▶ Material shown

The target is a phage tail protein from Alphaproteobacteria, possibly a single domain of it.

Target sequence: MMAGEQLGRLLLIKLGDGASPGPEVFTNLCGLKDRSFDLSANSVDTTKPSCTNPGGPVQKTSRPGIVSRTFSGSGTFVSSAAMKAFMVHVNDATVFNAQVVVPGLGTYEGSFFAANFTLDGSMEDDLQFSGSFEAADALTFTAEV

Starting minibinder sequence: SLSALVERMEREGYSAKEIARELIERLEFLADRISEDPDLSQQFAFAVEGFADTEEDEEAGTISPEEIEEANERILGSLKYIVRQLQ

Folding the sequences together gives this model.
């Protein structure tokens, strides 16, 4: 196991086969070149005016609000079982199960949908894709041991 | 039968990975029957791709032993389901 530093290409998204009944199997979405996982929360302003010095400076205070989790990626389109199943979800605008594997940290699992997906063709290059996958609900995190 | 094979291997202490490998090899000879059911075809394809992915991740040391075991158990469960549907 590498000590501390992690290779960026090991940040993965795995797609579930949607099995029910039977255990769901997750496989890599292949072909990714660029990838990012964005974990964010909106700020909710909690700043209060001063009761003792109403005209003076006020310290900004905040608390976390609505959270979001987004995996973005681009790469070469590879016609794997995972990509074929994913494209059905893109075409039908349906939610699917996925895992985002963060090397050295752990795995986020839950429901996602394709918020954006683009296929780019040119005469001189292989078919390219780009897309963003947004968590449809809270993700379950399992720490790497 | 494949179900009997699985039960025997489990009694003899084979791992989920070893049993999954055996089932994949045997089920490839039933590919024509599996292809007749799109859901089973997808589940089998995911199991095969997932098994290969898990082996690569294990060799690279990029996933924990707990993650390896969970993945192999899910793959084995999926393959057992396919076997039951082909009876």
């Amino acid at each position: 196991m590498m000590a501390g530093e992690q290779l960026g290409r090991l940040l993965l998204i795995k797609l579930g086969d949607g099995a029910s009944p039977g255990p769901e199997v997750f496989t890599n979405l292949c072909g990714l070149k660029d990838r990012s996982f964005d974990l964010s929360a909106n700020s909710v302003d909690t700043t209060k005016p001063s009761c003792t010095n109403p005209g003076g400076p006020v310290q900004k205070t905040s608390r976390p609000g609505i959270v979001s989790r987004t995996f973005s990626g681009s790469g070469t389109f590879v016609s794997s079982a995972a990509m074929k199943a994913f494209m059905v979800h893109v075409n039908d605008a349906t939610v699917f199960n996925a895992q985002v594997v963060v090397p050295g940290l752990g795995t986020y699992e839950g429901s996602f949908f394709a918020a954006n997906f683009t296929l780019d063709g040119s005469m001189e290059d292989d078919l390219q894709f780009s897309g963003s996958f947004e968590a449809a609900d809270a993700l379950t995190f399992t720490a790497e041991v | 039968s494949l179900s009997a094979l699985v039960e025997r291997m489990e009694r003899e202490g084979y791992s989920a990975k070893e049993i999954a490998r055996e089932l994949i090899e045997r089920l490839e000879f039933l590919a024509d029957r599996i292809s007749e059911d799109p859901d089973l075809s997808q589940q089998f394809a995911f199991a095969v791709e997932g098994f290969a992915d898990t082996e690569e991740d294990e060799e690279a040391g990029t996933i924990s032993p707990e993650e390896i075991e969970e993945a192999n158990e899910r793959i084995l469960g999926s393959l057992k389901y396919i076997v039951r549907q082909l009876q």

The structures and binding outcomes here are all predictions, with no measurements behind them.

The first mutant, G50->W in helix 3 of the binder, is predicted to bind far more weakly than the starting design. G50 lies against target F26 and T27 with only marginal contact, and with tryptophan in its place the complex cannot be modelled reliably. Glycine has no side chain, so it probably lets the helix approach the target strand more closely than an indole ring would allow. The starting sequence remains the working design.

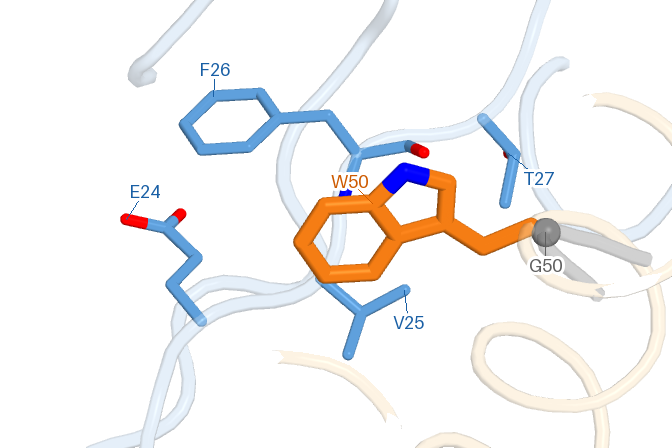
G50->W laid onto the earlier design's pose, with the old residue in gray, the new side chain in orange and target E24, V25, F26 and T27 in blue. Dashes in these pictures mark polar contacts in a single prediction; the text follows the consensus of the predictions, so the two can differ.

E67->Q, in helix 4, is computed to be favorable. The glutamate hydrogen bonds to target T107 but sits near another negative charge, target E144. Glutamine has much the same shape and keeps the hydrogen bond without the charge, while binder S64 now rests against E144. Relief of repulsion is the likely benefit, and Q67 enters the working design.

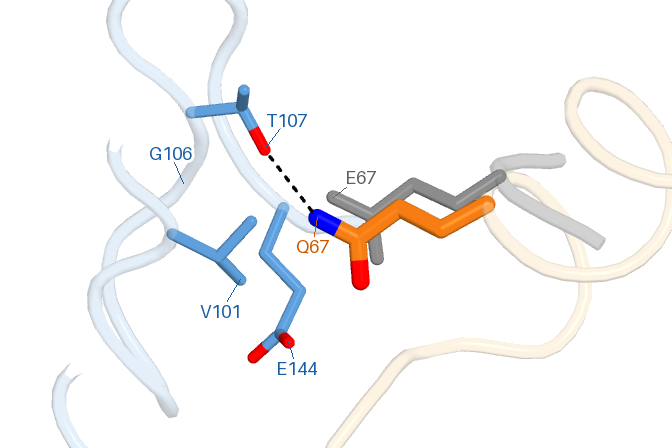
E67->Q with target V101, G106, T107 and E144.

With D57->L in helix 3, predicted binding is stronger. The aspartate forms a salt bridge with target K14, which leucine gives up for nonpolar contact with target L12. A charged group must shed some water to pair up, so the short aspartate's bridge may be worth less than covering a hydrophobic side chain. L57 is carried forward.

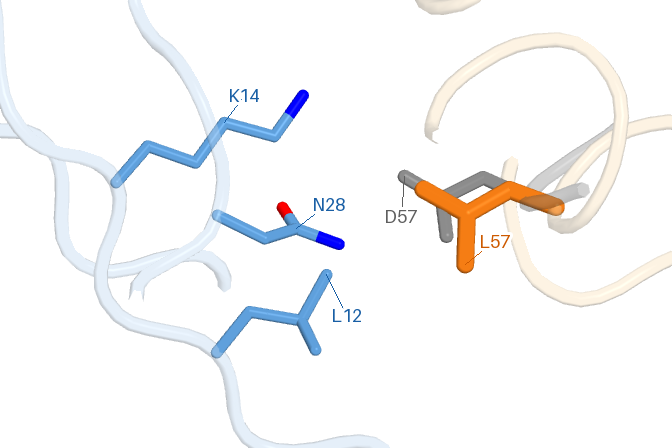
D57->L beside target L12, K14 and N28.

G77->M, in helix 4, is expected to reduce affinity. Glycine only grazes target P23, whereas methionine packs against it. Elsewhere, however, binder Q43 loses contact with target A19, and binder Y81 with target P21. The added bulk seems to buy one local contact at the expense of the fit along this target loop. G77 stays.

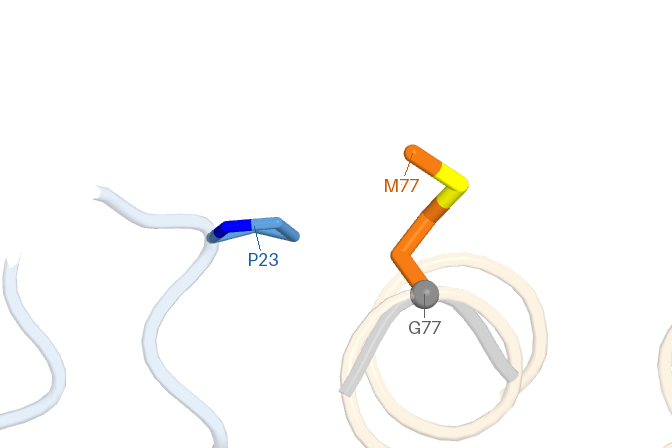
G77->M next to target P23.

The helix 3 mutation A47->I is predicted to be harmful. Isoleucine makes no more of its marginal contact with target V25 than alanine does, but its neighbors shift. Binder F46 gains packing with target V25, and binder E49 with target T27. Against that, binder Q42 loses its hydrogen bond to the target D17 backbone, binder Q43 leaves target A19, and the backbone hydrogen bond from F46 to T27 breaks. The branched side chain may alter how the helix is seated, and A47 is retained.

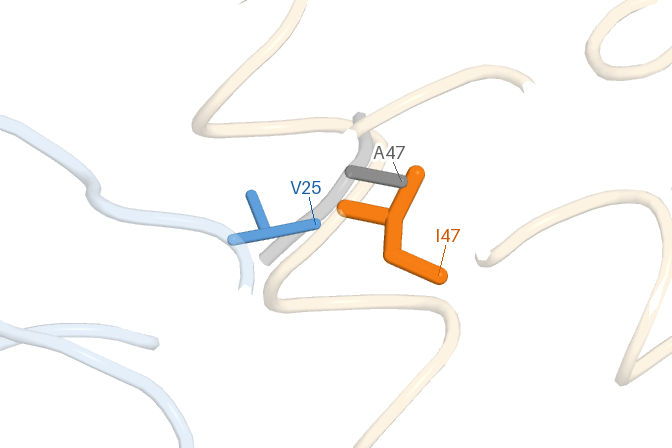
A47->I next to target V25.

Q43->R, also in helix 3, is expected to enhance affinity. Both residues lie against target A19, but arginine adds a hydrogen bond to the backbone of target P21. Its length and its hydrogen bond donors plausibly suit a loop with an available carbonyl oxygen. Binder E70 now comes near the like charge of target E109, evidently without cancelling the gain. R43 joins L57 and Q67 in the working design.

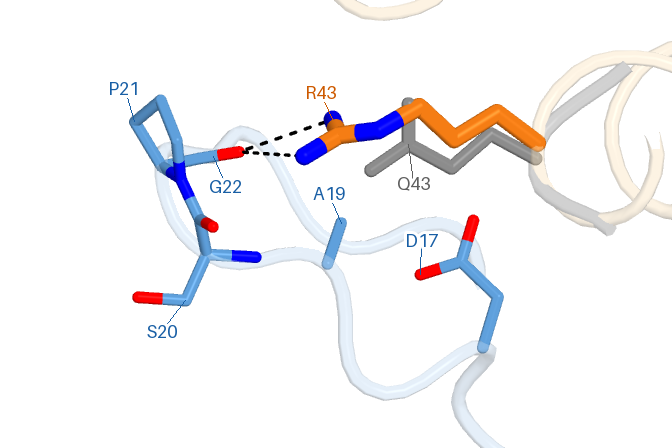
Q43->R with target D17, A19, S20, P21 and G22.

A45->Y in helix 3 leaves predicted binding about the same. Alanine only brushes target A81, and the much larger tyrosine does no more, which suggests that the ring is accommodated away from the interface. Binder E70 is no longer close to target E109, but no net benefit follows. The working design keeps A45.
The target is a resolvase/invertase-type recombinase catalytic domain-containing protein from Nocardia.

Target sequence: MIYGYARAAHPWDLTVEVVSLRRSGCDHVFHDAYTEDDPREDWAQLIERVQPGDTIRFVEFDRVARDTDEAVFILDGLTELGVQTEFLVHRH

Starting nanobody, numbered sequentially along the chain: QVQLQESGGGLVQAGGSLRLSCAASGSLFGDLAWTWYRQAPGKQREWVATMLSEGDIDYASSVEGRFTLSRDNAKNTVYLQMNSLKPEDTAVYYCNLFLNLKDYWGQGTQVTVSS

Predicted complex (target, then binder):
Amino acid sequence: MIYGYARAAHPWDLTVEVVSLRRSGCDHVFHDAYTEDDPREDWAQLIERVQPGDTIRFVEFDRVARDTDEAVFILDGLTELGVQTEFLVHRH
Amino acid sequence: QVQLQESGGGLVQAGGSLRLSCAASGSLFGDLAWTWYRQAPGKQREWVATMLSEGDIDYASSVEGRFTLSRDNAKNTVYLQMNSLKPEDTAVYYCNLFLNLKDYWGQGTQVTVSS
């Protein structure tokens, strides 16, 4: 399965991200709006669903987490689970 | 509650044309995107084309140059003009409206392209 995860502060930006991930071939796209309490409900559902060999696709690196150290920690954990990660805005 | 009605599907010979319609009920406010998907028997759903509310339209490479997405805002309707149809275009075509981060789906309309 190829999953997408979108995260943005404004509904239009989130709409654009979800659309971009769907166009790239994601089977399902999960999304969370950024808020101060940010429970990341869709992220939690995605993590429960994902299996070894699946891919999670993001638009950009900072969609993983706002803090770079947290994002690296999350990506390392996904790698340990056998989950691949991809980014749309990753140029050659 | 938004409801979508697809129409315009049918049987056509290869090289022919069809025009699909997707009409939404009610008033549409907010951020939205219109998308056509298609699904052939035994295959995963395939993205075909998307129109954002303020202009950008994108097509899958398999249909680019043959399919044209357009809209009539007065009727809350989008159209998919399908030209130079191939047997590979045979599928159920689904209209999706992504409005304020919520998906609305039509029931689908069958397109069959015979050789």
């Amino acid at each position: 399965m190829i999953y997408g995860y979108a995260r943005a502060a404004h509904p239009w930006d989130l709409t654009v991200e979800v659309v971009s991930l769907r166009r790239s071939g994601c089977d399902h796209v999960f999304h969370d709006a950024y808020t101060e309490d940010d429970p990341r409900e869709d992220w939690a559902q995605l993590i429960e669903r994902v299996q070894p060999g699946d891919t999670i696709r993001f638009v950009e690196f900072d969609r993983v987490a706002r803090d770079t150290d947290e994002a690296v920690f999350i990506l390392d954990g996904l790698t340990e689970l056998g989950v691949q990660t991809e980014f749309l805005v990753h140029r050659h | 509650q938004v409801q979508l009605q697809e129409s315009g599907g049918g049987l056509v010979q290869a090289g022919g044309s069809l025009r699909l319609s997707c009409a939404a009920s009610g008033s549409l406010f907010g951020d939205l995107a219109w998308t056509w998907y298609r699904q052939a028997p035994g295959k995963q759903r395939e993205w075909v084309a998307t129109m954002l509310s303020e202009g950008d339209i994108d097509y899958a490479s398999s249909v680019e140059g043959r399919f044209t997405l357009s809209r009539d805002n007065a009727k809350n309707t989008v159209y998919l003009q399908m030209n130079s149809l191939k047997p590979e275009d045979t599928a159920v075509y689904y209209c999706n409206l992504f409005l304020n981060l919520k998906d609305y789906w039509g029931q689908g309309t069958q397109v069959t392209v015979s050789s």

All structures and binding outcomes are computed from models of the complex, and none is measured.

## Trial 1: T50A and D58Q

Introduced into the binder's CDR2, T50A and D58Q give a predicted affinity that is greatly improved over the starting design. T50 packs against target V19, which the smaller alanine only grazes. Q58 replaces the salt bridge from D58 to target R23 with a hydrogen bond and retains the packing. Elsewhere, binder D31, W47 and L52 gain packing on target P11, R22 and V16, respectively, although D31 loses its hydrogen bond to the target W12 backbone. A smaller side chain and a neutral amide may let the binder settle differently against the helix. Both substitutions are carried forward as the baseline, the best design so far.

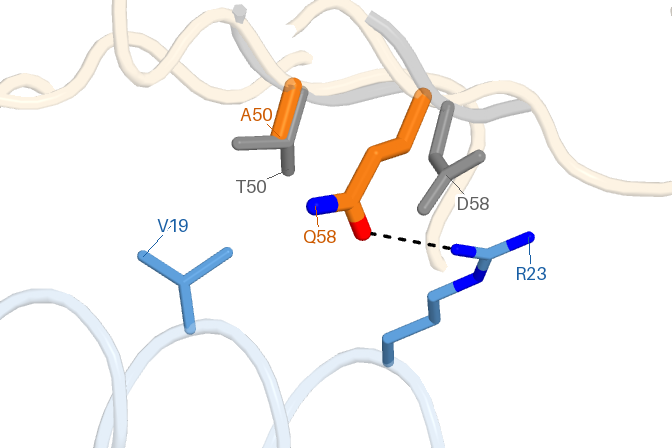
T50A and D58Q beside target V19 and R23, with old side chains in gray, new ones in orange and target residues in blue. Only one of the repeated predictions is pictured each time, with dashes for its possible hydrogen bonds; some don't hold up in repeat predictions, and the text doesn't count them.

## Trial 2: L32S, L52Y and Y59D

▶ Your task
Each line above that contains the word "single" should be returned.

▶ The completed task
The target is a phage tail protein from Alphaproteobacteria, possibly a single domain of it.
G50->W laid onto the earlier design's pose, with the old residue in gray, the new side chain in orange and target E24, V25, F26 and T27 in blue. Dashes in these pictures mark polar contacts in a single prediction; the text follows the consensus of the predictions, so the two can differ.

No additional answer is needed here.